AH: First, we need to be able to give the two banks their money offshore — they don’t want it in Egyptian accounts, they want it fully repatriated. And secondly, can you imagine the KYC [know your client] nightmare associated with dealing with 10k shareholders if you’re a bank? The cleanest, simplest solution was for Citadel Capital Partners to set up an offshore vehicle to get this done — we’re all KYC’ed and it’s a much simpler transaction for us to buy the debt.
Second, banks in Egypt today will be reluctant to take the responsibility of having USD in their accounts and then transferring USD 28 mn abroad.
I know that’s not a very nice feature of the transaction, I do. But it is what it is: When it’s time to press the button and repay the banks, we need to know the money will move. I expect you’ll see a process of consolidation between now and 27 May, where shareholders who have the ability to pay USD offshore for the debt transaction will buy shares in Egypt in EGP from others who don’t have that ability.
E: So you’re not taking Qalaa’s ownership offshore?
AH: No, of course not. We made this very clear in our first disclosure. QHRI will convert the debt into EGP and assign it to each shareholder so they can subscribe to an EGP-denominated capital increase on the Egyptian Exchange. QHRI will be dissolved after this transaction.
E: What does your balance sheet look like after this transaction?

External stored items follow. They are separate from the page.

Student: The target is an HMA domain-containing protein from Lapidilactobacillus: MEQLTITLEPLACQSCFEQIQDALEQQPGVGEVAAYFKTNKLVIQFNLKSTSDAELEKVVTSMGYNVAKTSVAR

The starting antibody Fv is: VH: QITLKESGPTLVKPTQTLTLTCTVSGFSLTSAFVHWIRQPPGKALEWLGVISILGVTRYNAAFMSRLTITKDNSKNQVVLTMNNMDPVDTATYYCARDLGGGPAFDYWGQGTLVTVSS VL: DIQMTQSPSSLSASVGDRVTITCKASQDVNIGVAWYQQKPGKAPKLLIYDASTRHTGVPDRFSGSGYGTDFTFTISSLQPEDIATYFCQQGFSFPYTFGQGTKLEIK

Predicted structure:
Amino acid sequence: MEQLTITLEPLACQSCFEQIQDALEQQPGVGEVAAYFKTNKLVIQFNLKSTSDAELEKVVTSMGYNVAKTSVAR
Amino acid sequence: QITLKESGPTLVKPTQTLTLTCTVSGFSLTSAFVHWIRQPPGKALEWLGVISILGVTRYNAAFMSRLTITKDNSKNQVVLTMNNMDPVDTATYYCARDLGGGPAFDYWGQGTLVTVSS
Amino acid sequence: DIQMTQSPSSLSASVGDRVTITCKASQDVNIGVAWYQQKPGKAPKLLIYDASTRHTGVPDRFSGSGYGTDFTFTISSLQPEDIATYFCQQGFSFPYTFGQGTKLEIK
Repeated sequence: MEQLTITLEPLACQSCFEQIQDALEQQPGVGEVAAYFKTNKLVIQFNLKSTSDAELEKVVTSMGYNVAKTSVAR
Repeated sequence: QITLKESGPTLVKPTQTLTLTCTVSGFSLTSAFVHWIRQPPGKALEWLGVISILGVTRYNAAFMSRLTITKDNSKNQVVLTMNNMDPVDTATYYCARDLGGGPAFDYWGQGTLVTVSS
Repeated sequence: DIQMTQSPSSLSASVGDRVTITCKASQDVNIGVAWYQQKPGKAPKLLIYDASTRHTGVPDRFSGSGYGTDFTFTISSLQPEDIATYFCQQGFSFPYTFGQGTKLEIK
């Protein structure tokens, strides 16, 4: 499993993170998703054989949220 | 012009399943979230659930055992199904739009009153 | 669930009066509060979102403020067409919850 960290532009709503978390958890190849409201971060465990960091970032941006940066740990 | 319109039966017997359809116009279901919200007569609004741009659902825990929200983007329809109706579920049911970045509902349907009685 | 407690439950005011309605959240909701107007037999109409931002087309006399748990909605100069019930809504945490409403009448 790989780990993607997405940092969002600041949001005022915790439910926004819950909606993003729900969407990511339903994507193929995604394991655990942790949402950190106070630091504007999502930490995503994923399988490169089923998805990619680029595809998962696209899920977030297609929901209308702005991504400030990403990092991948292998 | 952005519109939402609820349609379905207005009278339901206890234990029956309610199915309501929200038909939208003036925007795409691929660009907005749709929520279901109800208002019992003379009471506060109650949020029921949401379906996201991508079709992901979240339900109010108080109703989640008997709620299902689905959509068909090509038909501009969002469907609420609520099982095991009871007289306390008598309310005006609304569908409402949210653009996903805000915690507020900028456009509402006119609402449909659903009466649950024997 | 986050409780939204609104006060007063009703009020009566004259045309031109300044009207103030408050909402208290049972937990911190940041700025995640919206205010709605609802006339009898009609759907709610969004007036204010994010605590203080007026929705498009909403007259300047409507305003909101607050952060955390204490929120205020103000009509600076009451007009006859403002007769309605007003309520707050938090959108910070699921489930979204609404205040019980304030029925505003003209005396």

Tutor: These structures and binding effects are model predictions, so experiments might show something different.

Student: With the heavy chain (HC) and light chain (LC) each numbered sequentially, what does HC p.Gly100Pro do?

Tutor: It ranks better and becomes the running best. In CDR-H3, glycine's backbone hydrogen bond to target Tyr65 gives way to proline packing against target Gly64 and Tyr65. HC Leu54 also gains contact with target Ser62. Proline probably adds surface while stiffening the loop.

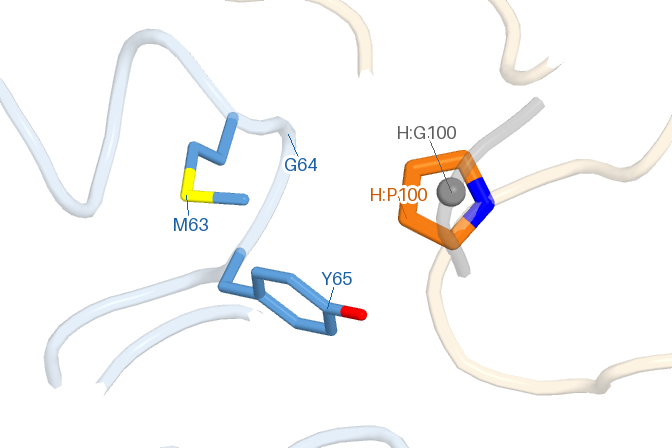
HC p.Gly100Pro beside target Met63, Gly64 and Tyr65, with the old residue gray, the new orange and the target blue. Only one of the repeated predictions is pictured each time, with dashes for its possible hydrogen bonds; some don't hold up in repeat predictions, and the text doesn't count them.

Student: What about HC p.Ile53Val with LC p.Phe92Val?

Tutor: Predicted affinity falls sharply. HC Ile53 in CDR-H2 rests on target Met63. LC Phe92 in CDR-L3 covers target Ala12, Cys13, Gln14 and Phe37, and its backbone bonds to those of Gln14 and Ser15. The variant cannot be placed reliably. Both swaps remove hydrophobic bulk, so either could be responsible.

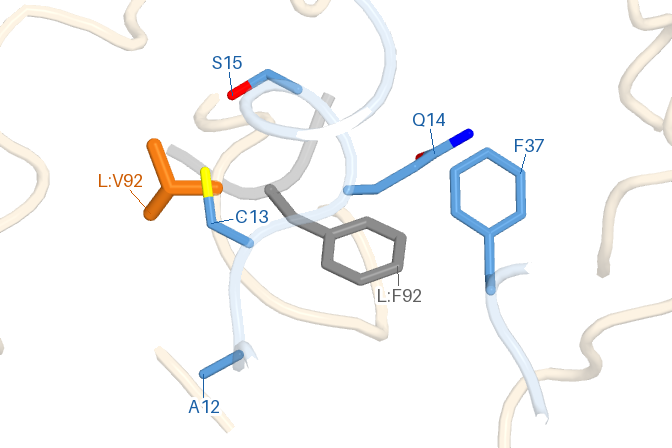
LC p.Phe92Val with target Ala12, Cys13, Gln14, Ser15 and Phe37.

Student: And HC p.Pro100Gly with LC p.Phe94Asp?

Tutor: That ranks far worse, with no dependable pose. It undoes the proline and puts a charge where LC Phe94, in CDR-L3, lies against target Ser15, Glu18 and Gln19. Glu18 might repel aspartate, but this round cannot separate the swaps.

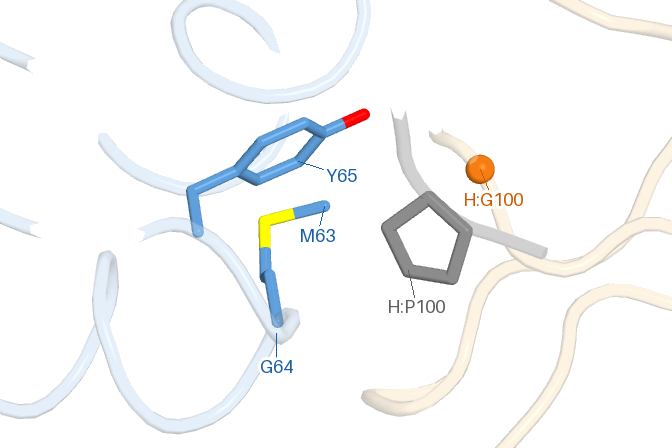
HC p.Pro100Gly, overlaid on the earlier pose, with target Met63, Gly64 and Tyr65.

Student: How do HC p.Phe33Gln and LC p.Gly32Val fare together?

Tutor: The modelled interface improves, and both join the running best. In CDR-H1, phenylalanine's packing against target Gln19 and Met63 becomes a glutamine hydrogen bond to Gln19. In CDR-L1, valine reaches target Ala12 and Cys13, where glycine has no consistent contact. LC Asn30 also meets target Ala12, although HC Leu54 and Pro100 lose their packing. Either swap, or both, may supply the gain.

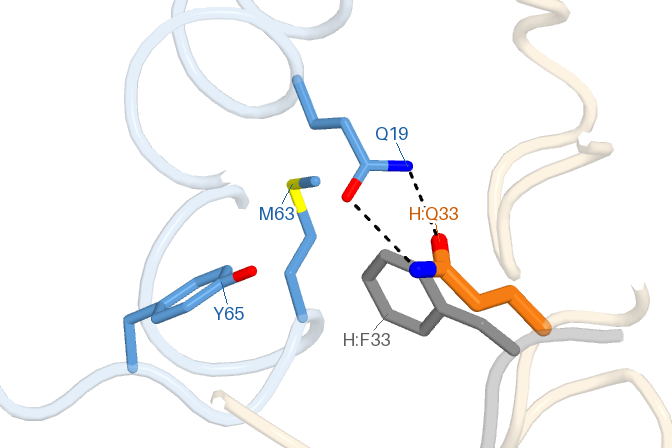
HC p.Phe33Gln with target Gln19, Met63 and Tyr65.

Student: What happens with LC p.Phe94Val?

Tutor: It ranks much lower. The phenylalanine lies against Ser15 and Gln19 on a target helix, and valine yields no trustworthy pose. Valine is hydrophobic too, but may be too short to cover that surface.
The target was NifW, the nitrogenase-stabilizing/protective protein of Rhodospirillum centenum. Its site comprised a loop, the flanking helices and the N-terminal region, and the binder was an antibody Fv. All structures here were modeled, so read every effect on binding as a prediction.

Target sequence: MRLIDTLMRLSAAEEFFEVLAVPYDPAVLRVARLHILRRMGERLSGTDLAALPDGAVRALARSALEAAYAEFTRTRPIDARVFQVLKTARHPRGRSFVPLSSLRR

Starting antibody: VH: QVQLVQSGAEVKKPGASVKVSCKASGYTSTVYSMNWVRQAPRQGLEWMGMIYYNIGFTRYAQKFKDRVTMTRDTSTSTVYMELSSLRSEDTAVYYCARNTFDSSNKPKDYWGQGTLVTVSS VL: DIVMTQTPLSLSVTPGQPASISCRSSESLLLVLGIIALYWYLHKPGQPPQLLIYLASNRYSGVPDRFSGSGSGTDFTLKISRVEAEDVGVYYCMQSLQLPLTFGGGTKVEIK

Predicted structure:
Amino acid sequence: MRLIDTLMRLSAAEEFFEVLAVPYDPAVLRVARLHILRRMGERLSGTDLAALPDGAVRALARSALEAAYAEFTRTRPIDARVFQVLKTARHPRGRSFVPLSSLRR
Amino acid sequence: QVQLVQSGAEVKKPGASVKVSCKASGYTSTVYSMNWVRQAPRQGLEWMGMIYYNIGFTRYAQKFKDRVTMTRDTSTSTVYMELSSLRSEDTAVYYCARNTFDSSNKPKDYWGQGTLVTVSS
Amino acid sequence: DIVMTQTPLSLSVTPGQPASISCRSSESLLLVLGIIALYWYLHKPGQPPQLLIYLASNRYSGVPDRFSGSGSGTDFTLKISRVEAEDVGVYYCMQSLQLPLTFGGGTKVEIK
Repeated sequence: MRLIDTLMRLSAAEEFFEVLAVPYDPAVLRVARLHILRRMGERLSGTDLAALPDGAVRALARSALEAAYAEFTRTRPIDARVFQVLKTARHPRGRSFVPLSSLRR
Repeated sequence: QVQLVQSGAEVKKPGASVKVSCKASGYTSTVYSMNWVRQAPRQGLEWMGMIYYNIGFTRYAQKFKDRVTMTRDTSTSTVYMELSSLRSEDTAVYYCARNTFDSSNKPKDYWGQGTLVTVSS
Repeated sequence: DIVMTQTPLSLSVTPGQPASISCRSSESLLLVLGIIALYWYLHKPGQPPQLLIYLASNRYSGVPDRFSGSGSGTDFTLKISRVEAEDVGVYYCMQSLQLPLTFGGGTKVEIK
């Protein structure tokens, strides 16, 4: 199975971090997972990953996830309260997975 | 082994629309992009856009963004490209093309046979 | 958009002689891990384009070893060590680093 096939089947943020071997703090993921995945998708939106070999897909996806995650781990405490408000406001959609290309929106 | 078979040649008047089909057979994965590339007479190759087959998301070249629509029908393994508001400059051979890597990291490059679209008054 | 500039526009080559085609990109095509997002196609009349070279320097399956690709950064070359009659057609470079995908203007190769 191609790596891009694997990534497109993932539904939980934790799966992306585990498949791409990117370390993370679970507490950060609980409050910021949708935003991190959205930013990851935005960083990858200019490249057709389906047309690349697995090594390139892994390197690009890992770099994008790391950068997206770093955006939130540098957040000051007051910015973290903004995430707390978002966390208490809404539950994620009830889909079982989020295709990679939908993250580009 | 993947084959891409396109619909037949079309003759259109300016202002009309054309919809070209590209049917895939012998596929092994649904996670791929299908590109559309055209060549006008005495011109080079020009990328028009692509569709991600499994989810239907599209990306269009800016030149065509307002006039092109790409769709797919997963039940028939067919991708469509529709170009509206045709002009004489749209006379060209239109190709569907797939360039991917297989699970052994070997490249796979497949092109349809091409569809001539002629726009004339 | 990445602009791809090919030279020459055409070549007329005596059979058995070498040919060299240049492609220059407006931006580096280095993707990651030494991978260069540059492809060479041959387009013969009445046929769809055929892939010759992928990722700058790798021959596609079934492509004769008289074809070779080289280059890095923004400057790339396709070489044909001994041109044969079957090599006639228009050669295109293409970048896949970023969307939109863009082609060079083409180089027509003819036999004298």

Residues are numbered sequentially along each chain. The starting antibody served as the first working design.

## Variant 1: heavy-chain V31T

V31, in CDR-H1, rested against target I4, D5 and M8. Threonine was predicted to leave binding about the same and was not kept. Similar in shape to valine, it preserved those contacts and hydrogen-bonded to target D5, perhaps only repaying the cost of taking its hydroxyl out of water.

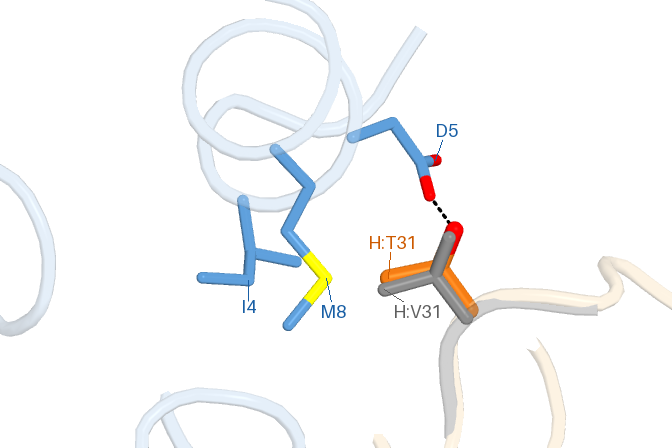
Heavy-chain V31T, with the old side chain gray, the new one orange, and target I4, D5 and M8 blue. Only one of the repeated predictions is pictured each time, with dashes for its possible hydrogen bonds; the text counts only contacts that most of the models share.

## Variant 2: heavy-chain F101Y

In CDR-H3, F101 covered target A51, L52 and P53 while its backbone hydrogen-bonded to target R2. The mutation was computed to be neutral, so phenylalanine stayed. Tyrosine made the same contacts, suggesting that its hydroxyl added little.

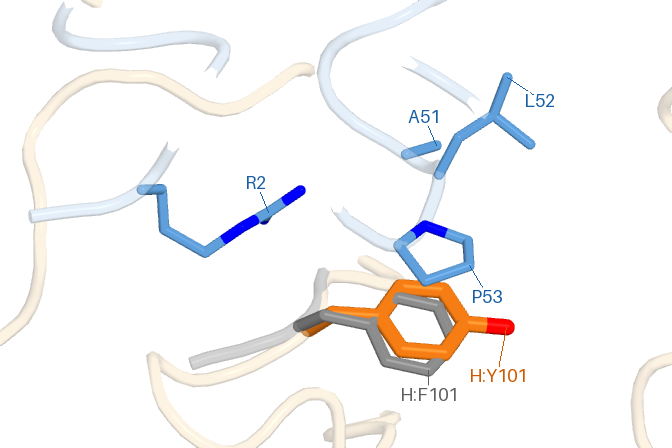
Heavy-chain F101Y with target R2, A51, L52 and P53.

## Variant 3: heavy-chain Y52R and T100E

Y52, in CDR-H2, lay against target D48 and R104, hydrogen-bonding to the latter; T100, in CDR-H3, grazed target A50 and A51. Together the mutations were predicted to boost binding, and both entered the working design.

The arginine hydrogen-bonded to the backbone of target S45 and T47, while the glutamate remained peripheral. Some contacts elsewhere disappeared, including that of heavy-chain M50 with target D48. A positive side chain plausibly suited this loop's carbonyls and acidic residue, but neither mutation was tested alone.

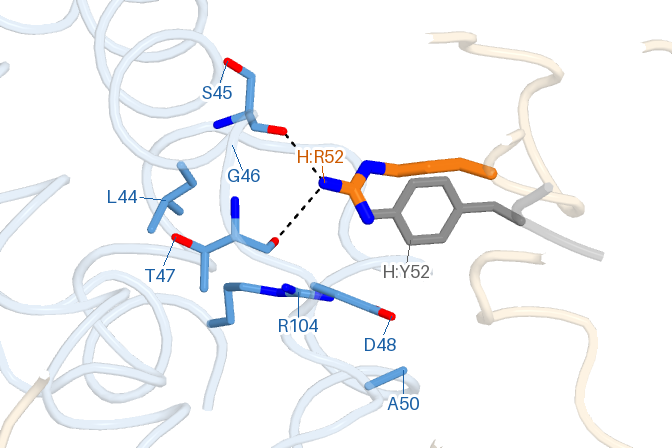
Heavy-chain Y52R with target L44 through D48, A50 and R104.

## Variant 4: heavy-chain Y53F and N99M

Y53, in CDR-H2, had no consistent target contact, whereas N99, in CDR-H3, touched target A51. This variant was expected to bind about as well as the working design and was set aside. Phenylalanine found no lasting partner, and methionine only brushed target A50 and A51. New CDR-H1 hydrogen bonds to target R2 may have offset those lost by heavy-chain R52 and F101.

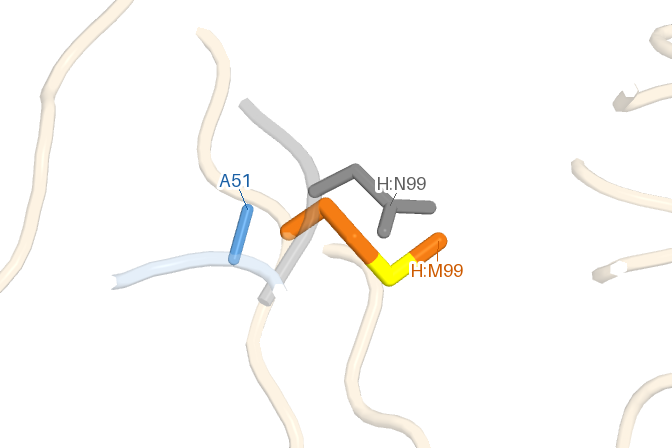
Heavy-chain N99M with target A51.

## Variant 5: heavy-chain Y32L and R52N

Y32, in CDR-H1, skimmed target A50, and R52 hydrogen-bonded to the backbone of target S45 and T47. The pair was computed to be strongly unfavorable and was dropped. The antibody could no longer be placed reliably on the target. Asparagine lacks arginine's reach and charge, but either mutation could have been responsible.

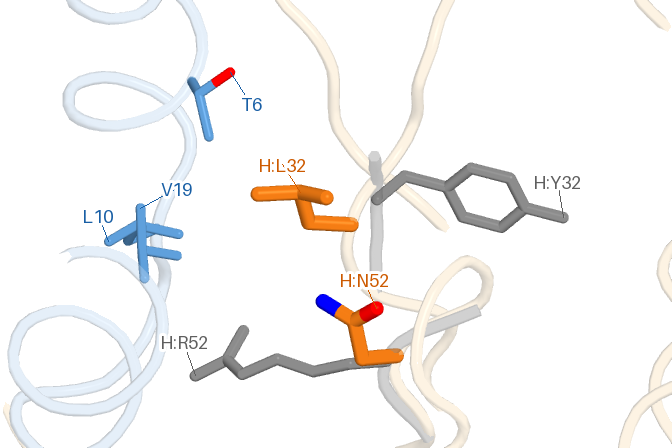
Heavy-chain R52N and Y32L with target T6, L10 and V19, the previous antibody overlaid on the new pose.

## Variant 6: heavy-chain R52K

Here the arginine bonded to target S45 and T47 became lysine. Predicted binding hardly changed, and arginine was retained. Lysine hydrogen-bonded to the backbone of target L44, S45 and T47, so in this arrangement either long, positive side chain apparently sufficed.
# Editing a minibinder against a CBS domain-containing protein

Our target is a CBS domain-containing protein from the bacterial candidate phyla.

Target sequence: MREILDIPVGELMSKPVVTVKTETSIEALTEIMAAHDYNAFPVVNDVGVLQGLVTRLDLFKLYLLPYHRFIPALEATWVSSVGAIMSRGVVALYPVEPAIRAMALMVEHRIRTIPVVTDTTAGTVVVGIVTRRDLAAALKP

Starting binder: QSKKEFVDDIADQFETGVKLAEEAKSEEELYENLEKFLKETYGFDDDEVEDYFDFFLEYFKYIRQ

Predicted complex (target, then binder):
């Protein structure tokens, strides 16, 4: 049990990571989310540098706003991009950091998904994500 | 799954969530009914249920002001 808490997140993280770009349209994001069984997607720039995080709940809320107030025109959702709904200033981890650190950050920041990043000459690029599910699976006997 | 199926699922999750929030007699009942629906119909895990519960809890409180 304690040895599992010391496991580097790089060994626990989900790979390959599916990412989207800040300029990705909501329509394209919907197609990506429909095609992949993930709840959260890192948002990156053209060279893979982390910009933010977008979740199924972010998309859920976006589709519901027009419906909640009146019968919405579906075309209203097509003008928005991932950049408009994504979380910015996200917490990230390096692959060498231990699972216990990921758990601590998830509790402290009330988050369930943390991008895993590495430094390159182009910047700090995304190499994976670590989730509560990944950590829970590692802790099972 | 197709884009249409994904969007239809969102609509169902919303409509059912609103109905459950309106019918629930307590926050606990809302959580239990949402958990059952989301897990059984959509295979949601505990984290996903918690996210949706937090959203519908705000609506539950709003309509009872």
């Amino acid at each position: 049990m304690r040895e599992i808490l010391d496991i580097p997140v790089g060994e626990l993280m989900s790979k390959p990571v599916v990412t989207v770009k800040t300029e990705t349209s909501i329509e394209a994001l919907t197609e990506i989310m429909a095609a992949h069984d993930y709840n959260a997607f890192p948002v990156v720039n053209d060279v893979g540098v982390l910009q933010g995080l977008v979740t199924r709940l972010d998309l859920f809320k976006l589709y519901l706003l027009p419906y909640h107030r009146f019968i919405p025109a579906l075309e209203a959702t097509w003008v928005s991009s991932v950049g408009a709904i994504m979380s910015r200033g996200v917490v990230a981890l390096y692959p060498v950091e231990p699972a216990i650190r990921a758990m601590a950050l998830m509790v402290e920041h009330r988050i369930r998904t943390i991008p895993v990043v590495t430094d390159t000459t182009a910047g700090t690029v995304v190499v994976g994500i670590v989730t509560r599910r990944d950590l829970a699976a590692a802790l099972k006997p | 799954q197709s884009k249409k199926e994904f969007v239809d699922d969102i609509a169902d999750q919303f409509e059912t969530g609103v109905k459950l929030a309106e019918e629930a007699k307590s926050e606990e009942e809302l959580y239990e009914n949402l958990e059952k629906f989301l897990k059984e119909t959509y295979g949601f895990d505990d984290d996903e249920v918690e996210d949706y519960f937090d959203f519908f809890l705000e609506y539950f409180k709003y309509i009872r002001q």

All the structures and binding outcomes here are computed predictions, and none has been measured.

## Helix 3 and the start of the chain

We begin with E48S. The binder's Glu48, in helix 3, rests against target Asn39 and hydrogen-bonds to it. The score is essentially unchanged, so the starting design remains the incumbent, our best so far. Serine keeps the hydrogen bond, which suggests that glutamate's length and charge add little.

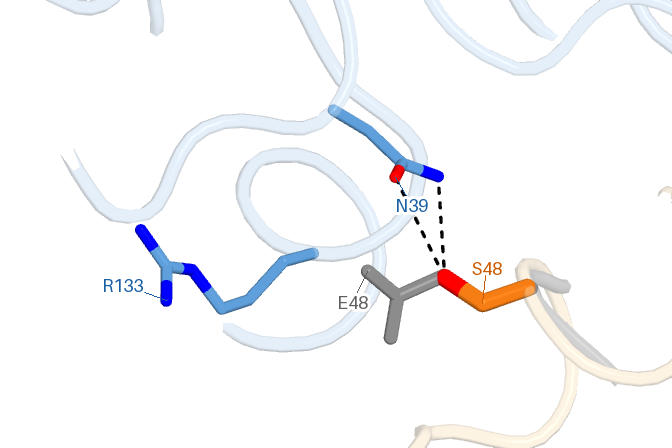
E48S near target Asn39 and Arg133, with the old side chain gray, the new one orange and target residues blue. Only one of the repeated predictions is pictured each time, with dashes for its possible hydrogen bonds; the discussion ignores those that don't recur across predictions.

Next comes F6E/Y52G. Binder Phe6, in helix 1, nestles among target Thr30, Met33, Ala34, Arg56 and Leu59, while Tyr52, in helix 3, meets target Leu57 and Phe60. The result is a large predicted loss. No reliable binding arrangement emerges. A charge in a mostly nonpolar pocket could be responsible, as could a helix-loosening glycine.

AH: Much, much stronger, I’ll say that. Total debt on the balance sheet will decline by about USD 1.1 bn this year as a combined result of this transaction, of USD 500 mn in ERC cash repayments, and other transactions that were disclosed recently. It could free up some USD 88 mn in interest expenses — money that falls straight to the bottom line. After this restructuring, Qalaa Holdings will be essentially without debt.
And we’re doing the capital increase at EGP 5 when the share price is at EGP 2.60, so this is value accretive to all shareholders. The net asset value of Qalaa Holding post this transaction will be a number of times higher than the current share price. That’s the real story here.
E: What’s next for Qalaa after this transaction?
AH: Nothing much changes, we’ll just be executing from a much stronger position. We’re still building export champions. We’re driving growth through small, incremental investments in subsidiaries. And we’re particularly interested in a handful of medium-sized, export-oriented, and predominantly green investments with high local value-added components — all of these will be executed at the subsidiary level.